Saved data entries:
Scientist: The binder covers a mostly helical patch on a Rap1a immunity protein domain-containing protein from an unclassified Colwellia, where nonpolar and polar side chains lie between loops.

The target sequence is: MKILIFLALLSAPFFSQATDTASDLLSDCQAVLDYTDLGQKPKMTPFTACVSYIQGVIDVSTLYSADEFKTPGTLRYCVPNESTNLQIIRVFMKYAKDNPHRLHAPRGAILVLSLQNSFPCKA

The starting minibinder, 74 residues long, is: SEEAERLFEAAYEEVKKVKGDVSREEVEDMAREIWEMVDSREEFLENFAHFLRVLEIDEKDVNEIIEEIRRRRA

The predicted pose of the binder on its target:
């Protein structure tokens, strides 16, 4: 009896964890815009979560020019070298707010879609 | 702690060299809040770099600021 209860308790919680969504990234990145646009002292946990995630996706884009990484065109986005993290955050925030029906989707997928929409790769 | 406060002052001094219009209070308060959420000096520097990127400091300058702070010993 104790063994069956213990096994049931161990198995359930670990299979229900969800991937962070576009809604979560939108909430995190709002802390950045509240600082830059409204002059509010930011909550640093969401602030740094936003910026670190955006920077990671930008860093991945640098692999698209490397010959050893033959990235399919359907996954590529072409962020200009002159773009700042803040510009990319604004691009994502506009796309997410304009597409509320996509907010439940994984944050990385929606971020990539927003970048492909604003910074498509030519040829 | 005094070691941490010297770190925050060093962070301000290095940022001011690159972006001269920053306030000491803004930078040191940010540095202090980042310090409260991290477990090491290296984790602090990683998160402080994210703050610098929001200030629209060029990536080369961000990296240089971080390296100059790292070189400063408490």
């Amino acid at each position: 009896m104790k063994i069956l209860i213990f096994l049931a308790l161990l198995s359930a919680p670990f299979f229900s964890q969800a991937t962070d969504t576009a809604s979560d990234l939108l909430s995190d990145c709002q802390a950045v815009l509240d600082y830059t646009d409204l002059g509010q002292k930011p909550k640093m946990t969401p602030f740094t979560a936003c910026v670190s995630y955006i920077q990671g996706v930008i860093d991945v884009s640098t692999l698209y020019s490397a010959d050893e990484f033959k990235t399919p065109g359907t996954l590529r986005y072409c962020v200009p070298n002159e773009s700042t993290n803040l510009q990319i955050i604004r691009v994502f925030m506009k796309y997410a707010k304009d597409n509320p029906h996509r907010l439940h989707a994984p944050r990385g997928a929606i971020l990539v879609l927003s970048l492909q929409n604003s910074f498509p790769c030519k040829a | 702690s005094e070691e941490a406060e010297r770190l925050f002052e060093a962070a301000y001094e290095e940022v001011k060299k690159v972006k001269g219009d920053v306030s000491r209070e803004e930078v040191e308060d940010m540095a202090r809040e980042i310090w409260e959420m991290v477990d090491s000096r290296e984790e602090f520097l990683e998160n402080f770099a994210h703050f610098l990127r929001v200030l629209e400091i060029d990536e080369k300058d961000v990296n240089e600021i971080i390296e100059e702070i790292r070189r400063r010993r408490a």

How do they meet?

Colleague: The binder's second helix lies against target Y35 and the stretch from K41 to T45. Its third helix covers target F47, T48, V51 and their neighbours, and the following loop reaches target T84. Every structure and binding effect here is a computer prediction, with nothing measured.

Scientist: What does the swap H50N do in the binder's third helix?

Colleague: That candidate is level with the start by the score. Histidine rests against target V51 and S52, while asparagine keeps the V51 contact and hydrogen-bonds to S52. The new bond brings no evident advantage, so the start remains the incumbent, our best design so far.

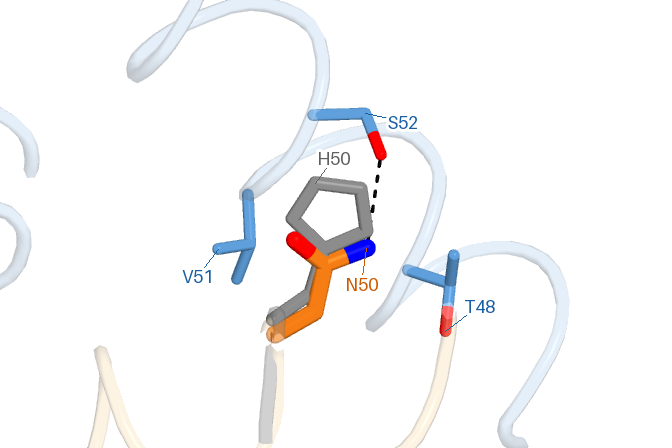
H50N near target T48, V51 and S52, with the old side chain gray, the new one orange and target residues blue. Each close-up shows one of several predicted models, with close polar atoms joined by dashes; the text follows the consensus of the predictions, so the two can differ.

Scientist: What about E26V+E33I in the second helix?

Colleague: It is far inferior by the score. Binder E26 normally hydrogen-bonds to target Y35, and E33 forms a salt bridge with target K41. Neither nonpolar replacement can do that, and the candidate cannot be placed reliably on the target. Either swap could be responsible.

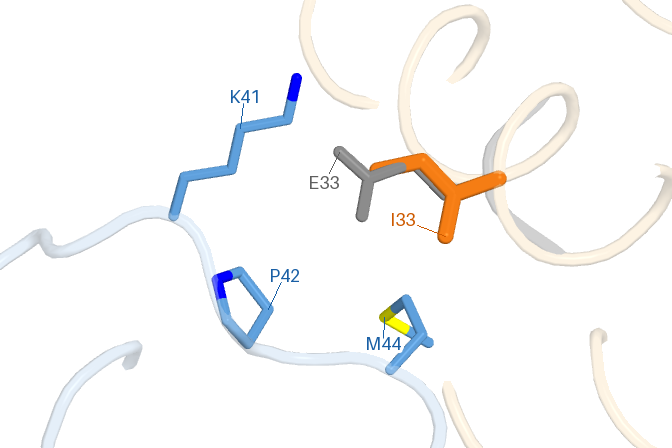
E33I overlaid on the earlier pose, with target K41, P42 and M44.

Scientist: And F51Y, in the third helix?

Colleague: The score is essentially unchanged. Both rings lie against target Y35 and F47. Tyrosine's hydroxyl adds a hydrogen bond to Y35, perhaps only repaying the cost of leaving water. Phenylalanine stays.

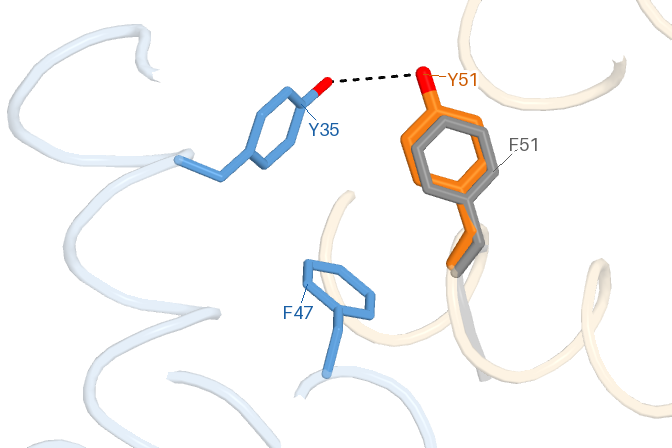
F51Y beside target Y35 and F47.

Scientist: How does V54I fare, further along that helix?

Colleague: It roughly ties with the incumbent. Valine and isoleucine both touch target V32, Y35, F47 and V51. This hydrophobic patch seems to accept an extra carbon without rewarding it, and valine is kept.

What the exercise asks:
Exact copies of the line containing "Scientist: How does" and of every line after it through the end of the entries are all that should be output.

Task output:
Scientist: How does V54I fare, further along that helix?

Colleague: It roughly ties with the incumbent. Valine and isoleucine both touch target V32, Y35, F47 and V51. This hydrophobic patch seems to accept an extra carbon without rewarding it, and valine is kept.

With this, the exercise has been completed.